# WHAT YOU NEED TO DO
Give back exactly the first lines of the entries below, through the line with "The target is".

(Beginning of DATA FOR ANALYSIS)

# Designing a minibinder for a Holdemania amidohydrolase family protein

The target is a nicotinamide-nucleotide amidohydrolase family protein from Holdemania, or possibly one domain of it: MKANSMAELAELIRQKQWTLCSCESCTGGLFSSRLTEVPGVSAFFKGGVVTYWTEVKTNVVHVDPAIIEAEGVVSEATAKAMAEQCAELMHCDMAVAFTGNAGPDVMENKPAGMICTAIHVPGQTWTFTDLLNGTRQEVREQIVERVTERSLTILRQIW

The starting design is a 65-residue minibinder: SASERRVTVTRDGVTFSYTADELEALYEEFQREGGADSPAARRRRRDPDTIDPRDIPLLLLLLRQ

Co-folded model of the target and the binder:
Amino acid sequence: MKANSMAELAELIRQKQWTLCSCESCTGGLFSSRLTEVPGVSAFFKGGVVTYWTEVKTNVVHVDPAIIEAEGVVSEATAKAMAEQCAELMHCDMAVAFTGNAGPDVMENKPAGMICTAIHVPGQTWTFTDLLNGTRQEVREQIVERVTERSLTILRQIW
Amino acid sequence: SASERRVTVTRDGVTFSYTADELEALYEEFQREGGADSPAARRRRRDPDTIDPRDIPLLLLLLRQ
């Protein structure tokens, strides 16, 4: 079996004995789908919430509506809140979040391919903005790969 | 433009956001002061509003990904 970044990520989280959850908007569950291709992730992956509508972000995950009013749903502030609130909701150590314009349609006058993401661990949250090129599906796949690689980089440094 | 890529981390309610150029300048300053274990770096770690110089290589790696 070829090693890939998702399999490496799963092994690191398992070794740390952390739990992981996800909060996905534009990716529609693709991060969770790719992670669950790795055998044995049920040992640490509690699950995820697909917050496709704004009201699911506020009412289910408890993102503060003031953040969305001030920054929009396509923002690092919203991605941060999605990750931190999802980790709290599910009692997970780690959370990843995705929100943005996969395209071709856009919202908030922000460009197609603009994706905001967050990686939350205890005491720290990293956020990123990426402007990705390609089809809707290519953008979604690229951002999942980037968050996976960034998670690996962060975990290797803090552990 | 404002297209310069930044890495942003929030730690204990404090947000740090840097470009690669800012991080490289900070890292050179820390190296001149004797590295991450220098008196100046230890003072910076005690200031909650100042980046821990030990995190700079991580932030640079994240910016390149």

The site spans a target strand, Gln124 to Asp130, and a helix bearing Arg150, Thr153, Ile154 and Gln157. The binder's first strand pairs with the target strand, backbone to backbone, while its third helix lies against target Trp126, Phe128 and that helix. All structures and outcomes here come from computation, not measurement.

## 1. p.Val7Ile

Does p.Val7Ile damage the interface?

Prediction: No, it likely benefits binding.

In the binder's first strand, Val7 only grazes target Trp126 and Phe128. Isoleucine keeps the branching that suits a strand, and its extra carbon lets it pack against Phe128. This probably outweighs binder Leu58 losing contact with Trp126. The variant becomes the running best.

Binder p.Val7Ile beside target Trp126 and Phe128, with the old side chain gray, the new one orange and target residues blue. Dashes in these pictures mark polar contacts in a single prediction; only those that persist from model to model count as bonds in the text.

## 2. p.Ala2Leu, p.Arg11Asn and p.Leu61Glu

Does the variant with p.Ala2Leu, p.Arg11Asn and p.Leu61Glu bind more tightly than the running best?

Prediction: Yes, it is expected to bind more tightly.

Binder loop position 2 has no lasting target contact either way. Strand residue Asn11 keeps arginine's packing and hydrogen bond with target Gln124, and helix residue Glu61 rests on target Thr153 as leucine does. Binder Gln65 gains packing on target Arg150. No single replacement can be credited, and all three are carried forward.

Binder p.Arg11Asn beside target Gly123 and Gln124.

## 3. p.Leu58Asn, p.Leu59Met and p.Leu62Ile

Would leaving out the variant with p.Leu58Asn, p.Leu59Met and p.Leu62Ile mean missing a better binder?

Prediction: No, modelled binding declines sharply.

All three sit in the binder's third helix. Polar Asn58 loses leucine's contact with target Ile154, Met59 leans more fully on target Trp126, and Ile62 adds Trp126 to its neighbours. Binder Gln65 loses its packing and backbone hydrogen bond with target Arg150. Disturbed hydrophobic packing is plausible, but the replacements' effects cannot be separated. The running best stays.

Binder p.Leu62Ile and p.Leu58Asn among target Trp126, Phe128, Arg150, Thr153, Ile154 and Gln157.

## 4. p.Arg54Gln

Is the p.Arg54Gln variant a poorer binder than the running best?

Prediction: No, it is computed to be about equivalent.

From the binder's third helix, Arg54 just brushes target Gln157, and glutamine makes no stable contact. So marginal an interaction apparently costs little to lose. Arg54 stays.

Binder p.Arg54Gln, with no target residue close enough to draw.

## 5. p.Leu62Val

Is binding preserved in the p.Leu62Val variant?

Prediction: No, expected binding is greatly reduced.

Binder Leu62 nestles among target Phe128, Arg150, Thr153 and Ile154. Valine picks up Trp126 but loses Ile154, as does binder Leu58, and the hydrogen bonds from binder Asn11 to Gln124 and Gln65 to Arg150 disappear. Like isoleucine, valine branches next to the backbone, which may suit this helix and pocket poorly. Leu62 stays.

(End of DATA FOR ANALYSIS)

# YOUR SOLUTION
# Designing a minibinder for a Holdemania amidohydrolase family protein

The target is a nicotinamide-nucleotide amidohydrolase family protein from Holdemania, or possibly one domain of it: MKANSMAELAELIRQKQWTLCSCESCTGGLFSSRLTEVPGVSAFFKGGVVTYWTEVKTNVVHVDPAIIEAEGVVSEATAKAMAEQCAELMHCDMAVAFTGNAGPDVMENKPAGMICTAIHVPGQTWTFTDLLNGTRQEVREQIVERVTERSLTILRQIW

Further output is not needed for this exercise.